Simon & Schuster, which will celebrate its 100th anniversary in April, has a lucrative backlist that ranges from Hemingway and Fitzgerald to Colleen Hoover and Stephen King, who was a vocal opponent of the PRH sale. Over the past few years, it’s also churned out a number of political blockbusters, as well as mega-bestsellers like Jennette McCurdy’s I’m Glad My Mom Died and “BookTok” phenoms like Taylor Jenkins Reid’s The Seven Husbands of Evelyn Hugo. The company has a big fall coming up with two major nonfiction tentpoles: Walter Isaacson’s biography of Elon Musk and a memoir from Britney Spears, which may help justify the optimism that brought Karp’s memo to a close: “As I’ve noted before, in our 99-year history, Simon & Schuster has had seven owners.

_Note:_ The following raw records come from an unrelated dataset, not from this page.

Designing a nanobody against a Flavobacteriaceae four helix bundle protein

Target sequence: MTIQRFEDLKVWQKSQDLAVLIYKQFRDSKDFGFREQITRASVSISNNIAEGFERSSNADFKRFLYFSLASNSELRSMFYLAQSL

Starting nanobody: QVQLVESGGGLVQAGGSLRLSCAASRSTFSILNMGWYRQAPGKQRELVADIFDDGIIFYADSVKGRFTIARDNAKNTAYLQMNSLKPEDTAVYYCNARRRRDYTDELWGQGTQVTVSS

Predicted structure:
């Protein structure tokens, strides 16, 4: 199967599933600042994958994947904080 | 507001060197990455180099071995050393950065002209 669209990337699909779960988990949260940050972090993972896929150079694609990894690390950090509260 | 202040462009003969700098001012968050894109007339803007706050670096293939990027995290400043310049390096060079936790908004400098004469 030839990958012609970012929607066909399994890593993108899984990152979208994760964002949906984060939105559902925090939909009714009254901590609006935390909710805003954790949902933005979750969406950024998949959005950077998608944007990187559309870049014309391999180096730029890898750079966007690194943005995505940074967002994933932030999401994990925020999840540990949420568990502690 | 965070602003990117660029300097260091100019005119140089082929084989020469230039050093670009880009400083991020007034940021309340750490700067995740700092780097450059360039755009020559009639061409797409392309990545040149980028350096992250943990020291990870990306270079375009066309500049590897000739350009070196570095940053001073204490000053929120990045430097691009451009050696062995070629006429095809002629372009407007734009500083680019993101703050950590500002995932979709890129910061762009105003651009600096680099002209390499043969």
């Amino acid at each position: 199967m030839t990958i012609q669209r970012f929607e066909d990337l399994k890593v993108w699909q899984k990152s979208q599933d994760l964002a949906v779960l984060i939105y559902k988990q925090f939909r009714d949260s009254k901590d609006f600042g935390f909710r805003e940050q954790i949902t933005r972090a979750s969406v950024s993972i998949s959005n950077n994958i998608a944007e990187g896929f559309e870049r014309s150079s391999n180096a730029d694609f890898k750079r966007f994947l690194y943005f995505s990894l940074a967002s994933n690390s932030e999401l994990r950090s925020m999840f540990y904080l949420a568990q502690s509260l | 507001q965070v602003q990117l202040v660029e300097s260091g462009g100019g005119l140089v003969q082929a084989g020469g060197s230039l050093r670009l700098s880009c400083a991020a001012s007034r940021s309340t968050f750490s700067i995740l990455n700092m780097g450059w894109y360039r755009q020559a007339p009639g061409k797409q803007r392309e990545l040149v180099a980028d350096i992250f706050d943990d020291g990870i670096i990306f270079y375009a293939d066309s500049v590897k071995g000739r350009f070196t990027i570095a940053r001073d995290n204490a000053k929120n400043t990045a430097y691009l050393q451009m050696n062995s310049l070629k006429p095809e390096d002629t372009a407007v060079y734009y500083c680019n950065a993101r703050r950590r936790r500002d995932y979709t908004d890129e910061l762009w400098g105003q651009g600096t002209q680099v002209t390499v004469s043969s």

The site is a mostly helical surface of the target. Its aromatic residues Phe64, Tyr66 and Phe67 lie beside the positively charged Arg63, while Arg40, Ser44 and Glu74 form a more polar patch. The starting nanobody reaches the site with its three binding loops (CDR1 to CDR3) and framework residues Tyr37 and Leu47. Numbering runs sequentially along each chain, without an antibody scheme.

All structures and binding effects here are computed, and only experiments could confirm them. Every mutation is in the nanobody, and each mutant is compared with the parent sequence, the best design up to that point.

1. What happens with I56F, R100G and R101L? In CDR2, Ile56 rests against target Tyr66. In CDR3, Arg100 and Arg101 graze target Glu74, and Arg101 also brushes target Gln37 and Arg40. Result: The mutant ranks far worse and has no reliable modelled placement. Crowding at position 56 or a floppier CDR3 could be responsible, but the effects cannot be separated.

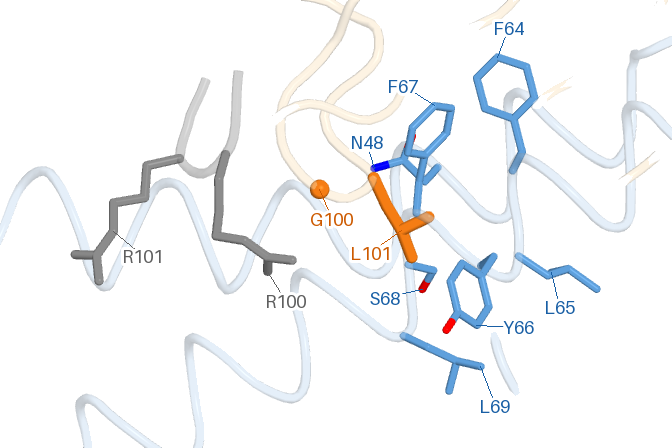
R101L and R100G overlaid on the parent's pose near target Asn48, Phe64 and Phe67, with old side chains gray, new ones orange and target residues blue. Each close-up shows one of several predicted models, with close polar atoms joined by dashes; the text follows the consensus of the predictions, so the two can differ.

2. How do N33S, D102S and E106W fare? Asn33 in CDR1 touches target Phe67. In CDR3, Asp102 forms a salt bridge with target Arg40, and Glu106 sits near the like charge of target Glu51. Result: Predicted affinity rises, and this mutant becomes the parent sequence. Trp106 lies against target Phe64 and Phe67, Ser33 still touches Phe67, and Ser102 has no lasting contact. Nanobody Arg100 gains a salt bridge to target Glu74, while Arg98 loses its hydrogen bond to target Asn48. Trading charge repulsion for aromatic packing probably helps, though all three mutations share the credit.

From these transformations we have always emerged stronger…With KKR’s support, we can look forward to benefiting from their experience in helping companies to grow.”
On the other hand, could this is all just be a lot of wishful thinking and deft corporate spin? “KKR has a reputation as an aggressive cost-cutter,” the FT’s Lex column noted the other day. “That could end up spawning a whole new horror story.” Or, as the book-world maven Maris Kreizman tweeted: “The fear that we’ll look back on today and think, well, that was the beginning of the end.”